## Activity
Using the data below, show every line where the word "methylated" occurs.

(Records from a data collection)
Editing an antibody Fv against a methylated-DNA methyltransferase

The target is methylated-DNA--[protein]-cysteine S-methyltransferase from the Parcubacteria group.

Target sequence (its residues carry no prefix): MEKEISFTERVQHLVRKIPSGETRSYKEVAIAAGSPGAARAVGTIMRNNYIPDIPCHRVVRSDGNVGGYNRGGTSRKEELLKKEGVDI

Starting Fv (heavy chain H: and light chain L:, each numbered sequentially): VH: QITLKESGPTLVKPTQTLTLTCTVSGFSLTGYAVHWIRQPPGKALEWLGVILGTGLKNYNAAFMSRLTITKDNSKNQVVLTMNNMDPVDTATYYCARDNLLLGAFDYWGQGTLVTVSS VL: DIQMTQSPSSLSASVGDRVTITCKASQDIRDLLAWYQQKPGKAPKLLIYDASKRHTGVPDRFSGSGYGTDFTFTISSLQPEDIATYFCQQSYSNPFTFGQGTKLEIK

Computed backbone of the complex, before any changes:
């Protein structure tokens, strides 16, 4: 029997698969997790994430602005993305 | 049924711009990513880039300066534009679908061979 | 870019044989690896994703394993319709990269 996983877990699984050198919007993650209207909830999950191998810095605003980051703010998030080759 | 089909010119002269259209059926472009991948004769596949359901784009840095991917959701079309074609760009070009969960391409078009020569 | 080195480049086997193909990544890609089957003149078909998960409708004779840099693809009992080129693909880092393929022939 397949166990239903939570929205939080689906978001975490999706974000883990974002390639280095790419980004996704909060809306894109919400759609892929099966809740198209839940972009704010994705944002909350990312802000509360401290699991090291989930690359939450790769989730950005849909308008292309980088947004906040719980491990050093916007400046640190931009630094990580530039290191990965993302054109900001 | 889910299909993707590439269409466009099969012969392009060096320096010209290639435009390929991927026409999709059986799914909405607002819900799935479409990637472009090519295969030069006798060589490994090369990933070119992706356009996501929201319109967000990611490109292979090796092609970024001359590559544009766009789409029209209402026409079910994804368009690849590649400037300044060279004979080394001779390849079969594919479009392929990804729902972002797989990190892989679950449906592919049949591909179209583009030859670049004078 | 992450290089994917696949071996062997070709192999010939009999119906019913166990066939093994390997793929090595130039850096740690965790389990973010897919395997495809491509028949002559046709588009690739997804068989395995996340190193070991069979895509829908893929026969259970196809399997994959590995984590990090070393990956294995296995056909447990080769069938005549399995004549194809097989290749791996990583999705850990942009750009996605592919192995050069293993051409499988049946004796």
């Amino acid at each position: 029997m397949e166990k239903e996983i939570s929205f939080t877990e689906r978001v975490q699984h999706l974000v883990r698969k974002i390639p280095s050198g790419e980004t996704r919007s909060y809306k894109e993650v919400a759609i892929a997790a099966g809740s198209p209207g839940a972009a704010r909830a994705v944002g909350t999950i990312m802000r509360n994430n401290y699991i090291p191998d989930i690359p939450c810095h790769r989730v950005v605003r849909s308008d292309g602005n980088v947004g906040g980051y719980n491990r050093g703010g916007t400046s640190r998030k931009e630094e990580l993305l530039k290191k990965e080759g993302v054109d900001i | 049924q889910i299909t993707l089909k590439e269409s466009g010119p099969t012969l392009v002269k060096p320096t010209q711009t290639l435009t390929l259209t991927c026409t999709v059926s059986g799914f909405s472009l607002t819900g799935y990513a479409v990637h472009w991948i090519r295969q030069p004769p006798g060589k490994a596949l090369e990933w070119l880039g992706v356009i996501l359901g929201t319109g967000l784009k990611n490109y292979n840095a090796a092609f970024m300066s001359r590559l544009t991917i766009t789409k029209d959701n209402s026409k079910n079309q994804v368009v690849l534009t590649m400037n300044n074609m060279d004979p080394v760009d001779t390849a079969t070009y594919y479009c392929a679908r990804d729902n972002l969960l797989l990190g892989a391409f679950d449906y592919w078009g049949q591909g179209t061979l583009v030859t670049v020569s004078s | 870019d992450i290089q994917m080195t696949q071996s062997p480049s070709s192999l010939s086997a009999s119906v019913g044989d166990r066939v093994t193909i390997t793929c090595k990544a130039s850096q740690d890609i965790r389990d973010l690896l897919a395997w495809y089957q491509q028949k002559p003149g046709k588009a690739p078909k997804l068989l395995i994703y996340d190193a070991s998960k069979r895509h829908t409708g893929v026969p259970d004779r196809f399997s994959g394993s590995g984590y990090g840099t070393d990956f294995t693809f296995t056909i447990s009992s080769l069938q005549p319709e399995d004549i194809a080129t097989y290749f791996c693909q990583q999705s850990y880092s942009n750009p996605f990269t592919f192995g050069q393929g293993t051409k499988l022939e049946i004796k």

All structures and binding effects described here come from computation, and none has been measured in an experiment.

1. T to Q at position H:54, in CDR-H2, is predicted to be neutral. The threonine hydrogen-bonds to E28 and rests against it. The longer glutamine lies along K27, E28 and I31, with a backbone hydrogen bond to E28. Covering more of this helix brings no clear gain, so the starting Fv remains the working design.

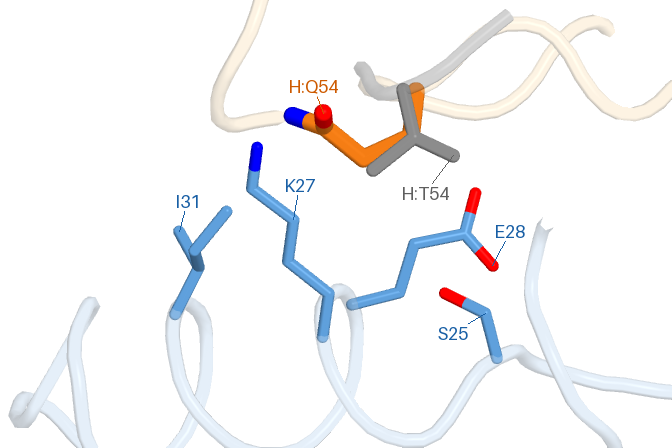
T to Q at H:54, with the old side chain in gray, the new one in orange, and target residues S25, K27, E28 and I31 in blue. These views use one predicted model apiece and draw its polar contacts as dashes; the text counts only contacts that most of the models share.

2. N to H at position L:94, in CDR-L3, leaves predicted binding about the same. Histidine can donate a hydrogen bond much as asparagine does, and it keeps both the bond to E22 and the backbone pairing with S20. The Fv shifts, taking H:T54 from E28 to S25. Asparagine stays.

## Worked solution
Editing an antibody Fv against a methylated-DNA methyltransferase
The target is methylated-DNA--[protein]-cysteine S-methyltransferase from the Parcubacteria group.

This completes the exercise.